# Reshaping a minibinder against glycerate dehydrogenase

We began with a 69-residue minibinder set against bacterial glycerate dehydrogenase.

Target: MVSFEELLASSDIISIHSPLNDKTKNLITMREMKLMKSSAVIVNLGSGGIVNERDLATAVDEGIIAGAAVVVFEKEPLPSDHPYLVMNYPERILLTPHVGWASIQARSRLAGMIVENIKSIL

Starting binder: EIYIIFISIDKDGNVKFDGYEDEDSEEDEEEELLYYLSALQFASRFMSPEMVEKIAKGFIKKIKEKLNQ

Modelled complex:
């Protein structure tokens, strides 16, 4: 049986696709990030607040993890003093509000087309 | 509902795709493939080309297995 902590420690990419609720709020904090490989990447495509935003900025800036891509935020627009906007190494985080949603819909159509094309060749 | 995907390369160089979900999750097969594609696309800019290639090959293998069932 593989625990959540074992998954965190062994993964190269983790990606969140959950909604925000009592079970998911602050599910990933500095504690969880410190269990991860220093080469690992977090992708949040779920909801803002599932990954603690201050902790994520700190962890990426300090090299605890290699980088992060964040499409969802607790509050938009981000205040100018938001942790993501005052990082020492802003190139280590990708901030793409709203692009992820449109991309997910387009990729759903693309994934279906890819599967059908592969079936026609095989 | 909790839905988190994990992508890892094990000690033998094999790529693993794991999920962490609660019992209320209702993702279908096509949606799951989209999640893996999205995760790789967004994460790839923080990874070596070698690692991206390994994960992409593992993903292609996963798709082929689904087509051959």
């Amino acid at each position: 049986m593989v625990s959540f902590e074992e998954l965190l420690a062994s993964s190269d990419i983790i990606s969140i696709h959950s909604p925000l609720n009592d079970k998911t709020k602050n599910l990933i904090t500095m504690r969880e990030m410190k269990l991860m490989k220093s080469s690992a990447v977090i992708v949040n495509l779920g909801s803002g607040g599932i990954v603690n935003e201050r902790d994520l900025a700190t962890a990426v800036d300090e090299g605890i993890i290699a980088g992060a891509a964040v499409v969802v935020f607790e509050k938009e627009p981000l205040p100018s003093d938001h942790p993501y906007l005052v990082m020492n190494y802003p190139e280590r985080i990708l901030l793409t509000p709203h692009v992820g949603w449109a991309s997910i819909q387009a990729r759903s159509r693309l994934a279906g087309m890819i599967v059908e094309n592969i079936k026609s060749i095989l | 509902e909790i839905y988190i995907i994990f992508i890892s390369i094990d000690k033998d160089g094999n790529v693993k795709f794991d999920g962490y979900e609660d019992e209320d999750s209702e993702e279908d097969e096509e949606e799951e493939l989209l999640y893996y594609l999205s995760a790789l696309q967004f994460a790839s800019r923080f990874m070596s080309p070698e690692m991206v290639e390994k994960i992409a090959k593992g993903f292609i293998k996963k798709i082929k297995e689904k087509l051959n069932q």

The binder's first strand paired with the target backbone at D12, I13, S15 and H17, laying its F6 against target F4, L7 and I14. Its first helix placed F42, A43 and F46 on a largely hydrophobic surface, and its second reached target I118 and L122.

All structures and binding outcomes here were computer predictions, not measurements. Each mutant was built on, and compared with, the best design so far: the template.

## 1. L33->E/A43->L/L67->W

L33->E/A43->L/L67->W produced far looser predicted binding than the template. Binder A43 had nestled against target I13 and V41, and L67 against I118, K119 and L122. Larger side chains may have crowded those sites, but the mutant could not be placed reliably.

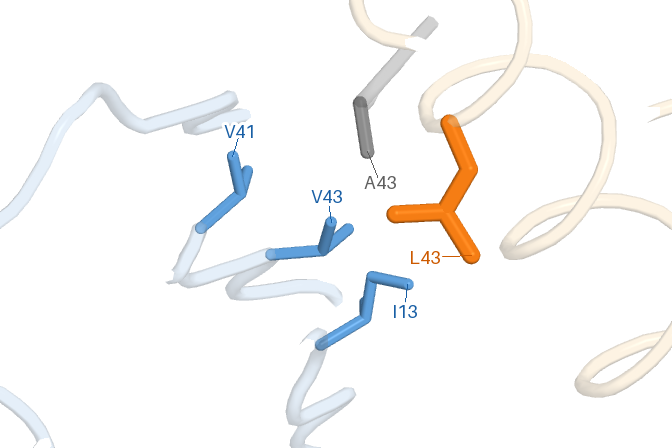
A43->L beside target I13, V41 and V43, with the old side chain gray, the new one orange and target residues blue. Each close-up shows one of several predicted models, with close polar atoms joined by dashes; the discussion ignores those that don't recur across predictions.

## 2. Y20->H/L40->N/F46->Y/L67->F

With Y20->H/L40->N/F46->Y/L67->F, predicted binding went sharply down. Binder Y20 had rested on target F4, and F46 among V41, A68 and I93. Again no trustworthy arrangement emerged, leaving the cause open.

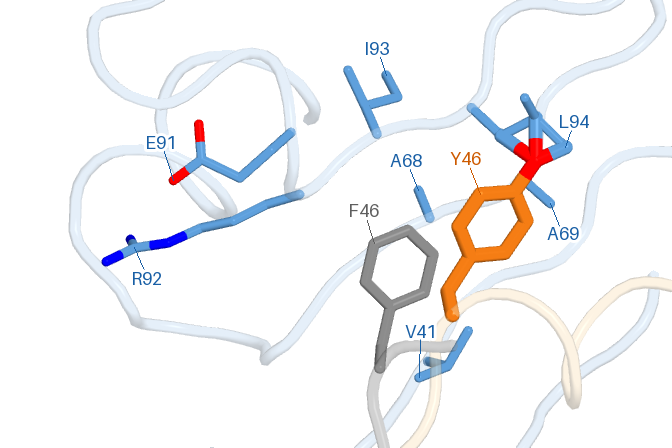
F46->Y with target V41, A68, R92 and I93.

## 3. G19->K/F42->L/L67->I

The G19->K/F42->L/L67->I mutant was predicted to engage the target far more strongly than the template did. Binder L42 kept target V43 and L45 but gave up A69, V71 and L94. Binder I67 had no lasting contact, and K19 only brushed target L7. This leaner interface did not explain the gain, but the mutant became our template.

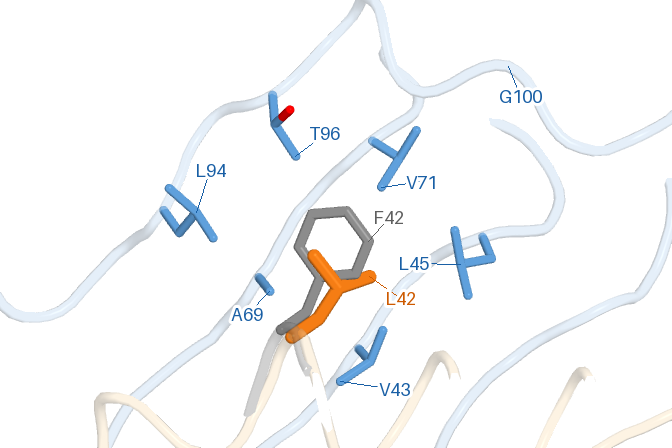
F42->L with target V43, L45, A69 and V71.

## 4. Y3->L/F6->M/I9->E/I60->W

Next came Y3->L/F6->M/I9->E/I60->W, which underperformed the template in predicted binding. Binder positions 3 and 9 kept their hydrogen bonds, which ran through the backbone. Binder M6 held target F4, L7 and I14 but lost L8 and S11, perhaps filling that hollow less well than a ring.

==================================================

Apart from the images, every line above needs to be printed again exactly.

# Reshaping a minibinder against glycerate dehydrogenase

We began with a 69-residue minibinder set against bacterial glycerate dehydrogenase.

Target: MVSFEELLASSDIISIHSPLNDKTKNLITMREMKLMKSSAVIVNLGSGGIVNERDLATAVDEGIIAGAAVVVFEKEPLPSDHPYLVMNYPERILLTPHVGWASIQARSRLAGMIVENIKSIL

Starting binder: EIYIIFISIDKDGNVKFDGYEDEDSEEDEEEELLYYLSALQFASRFMSPEMVEKIAKGFIKKIKEKLNQ

Modelled complex:
């Protein structure tokens, strides 16, 4: 049986696709990030607040993890003093509000087309 | 509902795709493939080309297995 902590420690990419609720709020904090490989990447495509935003900025800036891509935020627009906007190494985080949603819909159509094309060749 | 995907390369160089979900999750097969594609696309800019290639090959293998069932 593989625990959540074992998954965190062994993964190269983790990606969140959950909604925000009592079970998911602050599910990933500095504690969880410190269990991860220093080469690992977090992708949040779920909801803002599932990954603690201050902790994520700190962890990426300090090299605890290699980088992060964040499409969802607790509050938009981000205040100018938001942790993501005052990082020492802003190139280590990708901030793409709203692009992820449109991309997910387009990729759903693309994934279906890819599967059908592969079936026609095989 | 909790839905988190994990992508890892094990000690033998094999790529693993794991999920962490609660019992209320209702993702279908096509949606799951989209999640893996999205995760790789967004994460790839923080990874070596070698690692991206390994994960992409593992993903292609996963798709082929689904087509051959």
């Amino acid at each position: 049986m593989v625990s959540f902590e074992e998954l965190l420690a062994s993964s190269d990419i983790i990606s969140i696709h959950s909604p925000l609720n009592d079970k998911t709020k602050n599910l990933i904090t500095m504690r969880e990030m410190k269990l991860m490989k220093s080469s690992a990447v977090i992708v949040n495509l779920g909801s803002g607040g599932i990954v603690n935003e201050r902790d994520l900025a700190t962890a990426v800036d300090e090299g605890i993890i290699a980088g992060a891509a964040v499409v969802v935020f607790e509050k938009e627009p981000l205040p100018s003093d938001h942790p993501y906007l005052v990082m020492n190494y802003p190139e280590r985080i990708l901030l793409t509000p709203h692009v992820g949603w449109a991309s997910i819909q387009a990729r759903s159509r693309l994934a279906g087309m890819i599967v059908e094309n592969i079936k026609s060749i095989l | 509902e909790i839905y988190i995907i994990f992508i890892s390369i094990d000690k033998d160089g094999n790529v693993k795709f794991d999920g962490y979900e609660d019992e209320d999750s209702e993702e279908d097969e096509e949606e799951e493939l989209l999640y893996y594609l999205s995760a790789l696309q967004f994460a790839s800019r923080f990874m070596s080309p070698e690692m991206v290639e390994k994960i992409a090959k593992g993903f292609i293998k996963k798709i082929k297995e689904k087509l051959n069932q």

The binder's first strand paired with the target backbone at D12, I13, S15 and H17, laying its F6 against target F4, L7 and I14. Its first helix placed F42, A43 and F46 on a largely hydrophobic surface, and its second reached target I118 and L122.

All structures and binding outcomes here were computer predictions, not measurements. Each mutant was built on, and compared with, the best design so far: the template.

## 1. L33->E/A43->L/L67->W

L33->E/A43->L/L67->W produced far looser predicted binding than the template. Binder A43 had nestled against target I13 and V41, and L67 against I118, K119 and L122. Larger side chains may have crowded those sites, but the mutant could not be placed reliably.

A43->L beside target I13, V41 and V43, with the old side chain gray, the new one orange and target residues blue. Each close-up shows one of several predicted models, with close polar atoms joined by dashes; the discussion ignores those that don't recur across predictions.

## 2. Y20->H/L40->N/F46->Y/L67->F

With Y20->H/L40->N/F46->Y/L67->F, predicted binding went sharply down. Binder Y20 had rested on target F4, and F46 among V41, A68 and I93. Again no trustworthy arrangement emerged, leaving the cause open.

F46->Y with target V41, A68, R92 and I93.

## 3. G19->K/F42->L/L67->I

The G19->K/F42->L/L67->I mutant was predicted to engage the target far more strongly than the template did. Binder L42 kept target V43 and L45 but gave up A69, V71 and L94. Binder I67 had no lasting contact, and K19 only brushed target L7. This leaner interface did not explain the gain, but the mutant became our template.

F42->L with target V43, L45, A69 and V71.

## 4. Y3->L/F6->M/I9->E/I60->W

Next came Y3->L/F6->M/I9->E/I60->W, which underperformed the template in predicted binding. Binder positions 3 and 9 kept their hydrogen bonds, which ran through the backbone. Binder M6 held target F4, L7 and I14 but lost L8 and S11, perhaps filling that hollow less well than a ring.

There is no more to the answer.